In early January, shareholders at Barclays, a British investment bank, filed a resolution to preclude the bank from financing companies in the future that are focused on fossil fuel production. Under the resolution, the bank would phase out its financing of any company that is not aligned with the Paris Climate Agreement.
The Paris Climate Agreement seeks to curtail a rise in global temperatures by reducing global greenhouse gas emissions. The United States exited the agreement in June 2017.
The resolution was introduced by 11 institutional investors of the bank, who collectively manage about $170 billion in assets. In their introduction of the resolution, the investors cited growing concerns about climate change and its financial impacts. The investors and outside groups argue that passage of the resolution would help reduce the bank’s financial risk in the future. If passed, the resolution would be the first of its kind at a European bank.

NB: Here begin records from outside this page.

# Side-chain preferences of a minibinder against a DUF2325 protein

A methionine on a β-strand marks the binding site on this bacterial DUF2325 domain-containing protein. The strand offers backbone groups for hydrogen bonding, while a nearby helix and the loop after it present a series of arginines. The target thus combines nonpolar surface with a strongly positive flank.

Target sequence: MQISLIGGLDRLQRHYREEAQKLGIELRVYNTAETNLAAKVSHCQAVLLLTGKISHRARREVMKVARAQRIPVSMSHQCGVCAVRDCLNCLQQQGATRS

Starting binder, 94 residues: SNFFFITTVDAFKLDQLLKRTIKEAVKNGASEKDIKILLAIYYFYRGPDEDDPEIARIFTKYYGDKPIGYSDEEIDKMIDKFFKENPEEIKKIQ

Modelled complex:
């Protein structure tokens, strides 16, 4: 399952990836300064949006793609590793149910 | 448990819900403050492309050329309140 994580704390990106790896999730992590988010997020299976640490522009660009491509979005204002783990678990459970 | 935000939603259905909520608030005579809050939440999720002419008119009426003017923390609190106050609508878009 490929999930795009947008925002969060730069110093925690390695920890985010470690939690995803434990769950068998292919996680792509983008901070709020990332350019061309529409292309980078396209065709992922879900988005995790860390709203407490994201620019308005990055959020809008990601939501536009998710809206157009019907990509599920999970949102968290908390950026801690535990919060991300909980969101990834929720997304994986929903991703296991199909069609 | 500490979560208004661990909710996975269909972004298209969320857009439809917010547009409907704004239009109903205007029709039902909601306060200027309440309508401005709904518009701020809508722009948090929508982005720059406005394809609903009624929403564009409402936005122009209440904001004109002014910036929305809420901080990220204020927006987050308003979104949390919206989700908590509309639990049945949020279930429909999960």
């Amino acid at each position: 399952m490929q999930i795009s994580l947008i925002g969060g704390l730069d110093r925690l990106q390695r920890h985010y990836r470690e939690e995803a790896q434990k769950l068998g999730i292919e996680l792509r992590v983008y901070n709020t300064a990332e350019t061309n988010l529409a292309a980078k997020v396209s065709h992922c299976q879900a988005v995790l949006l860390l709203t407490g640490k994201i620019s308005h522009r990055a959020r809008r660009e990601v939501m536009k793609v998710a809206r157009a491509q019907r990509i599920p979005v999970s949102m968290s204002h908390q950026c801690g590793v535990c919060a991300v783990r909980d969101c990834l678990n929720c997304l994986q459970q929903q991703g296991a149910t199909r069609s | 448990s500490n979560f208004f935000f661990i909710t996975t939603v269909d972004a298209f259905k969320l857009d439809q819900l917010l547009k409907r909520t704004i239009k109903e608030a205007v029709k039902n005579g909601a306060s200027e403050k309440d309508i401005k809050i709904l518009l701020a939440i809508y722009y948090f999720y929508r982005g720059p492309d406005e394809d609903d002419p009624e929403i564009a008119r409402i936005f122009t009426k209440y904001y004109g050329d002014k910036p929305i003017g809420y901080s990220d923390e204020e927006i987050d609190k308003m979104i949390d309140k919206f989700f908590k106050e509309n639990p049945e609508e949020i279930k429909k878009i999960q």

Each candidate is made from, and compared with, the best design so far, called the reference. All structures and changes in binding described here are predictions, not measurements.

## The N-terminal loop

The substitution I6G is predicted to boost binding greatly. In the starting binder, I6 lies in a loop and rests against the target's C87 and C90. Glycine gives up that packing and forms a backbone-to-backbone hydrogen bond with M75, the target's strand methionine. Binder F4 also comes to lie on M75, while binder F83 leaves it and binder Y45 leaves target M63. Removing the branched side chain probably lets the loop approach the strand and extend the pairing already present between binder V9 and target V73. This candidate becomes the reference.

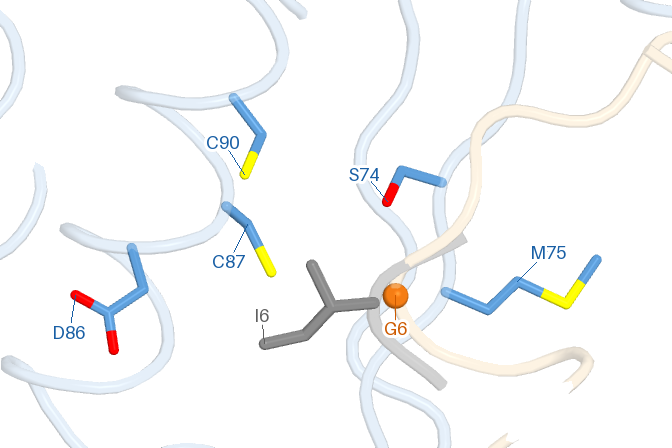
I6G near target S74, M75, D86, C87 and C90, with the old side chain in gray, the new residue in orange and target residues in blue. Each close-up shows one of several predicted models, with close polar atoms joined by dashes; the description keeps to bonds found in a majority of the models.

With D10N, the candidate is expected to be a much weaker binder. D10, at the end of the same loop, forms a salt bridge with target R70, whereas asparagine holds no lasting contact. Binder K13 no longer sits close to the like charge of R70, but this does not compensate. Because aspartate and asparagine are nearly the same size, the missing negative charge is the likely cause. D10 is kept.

Bank officials will vote on the resolution at an annual meeting in May. Currently, Barclays ranks as the largest financier of fossil fuel extraction companies and fossil fuel-based utilities in Europe and the sixth-largest worldwide. According to the Rainforest Action Network, Barclays’ lending to fossil fuel companies totaled about $85 billion between 2015 and 2018.
While it is unclear if or how the resolution would impact U.S. companies, the move at Barclays could signal a more troubling trend. Similar climate-focused measures are being introduced by shareholders at major U.S. banks including Bank of America, Goldman Sachs, JPMorgan Chase, Morgan Stanley, and Wells Fargo. Currently, JPMorgan Chase is the largest financier of fossil fuel companies globally.
Communities engaged in natural gas and oil production should monitor the resolution at Barclays and other banks closely as passage at any one of the lenders could cut off funding for future development.